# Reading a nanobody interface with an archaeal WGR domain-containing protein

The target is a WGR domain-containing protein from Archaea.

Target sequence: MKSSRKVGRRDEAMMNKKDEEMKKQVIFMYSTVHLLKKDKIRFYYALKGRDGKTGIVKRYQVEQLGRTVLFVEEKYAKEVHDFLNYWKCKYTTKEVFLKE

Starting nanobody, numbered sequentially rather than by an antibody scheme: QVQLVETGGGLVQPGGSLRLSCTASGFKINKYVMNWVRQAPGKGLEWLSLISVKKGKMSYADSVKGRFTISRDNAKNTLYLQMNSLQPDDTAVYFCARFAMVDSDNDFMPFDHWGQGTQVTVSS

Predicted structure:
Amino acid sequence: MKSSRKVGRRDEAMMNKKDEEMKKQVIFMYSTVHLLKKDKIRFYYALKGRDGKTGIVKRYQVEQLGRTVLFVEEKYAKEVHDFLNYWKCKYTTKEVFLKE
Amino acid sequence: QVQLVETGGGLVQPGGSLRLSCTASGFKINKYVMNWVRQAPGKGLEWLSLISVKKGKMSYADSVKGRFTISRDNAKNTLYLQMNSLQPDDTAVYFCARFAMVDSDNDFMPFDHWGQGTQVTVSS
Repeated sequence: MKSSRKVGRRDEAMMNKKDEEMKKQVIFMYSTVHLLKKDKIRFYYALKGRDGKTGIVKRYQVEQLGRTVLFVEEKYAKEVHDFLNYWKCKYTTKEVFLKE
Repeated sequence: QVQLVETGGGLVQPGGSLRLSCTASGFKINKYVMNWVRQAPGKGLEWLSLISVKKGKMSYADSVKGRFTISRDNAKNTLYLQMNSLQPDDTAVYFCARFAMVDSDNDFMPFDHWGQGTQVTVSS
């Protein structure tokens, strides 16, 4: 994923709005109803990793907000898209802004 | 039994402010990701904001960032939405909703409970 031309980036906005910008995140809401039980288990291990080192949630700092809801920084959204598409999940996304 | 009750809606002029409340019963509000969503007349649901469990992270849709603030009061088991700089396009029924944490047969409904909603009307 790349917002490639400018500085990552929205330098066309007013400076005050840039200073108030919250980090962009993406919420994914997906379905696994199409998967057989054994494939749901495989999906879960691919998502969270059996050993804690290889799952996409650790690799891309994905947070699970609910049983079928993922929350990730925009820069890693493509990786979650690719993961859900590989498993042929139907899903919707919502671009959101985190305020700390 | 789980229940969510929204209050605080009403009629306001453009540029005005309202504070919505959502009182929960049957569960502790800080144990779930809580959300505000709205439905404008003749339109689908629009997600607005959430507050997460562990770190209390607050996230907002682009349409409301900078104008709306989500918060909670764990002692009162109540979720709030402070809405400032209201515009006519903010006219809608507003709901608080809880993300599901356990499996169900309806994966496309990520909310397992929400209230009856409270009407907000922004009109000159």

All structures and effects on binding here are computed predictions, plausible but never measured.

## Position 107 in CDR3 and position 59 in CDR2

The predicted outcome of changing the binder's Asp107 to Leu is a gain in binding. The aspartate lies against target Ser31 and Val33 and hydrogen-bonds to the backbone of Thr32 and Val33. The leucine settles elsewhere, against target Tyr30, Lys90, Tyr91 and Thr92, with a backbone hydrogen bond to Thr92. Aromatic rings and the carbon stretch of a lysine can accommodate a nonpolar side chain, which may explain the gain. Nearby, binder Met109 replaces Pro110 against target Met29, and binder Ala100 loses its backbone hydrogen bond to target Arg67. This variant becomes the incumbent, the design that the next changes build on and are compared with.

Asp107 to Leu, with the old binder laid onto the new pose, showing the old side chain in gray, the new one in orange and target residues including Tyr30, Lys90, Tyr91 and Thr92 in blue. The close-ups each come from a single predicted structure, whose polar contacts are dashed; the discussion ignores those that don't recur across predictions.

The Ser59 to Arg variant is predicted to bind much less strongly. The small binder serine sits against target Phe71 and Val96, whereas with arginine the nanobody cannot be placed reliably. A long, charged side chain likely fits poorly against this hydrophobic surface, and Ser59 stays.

+ + + +

**What this task involves**
Lines from the start of the entries through the one containing "Starting nanobody, numbered" are to be set down again exactly, both ends included.

**Task response**
# Reading a nanobody interface with an archaeal WGR domain-containing protein

The target is a WGR domain-containing protein from Archaea.

Target sequence: MKSSRKVGRRDEAMMNKKDEEMKKQVIFMYSTVHLLKKDKIRFYYALKGRDGKTGIVKRYQVEQLGRTVLFVEEKYAKEVHDFLNYWKCKYTTKEVFLKE

Starting nanobody, numbered sequentially rather than by an antibody scheme: QVQLVETGGGLVQPGGSLRLSCTASGFKINKYVMNWVRQAPGKGLEWLSLISVKKGKMSYADSVKGRFTISRDNAKNTLYLQMNSLQPDDTAVYFCARFAMVDSDNDFMPFDHWGQGTQVTVSS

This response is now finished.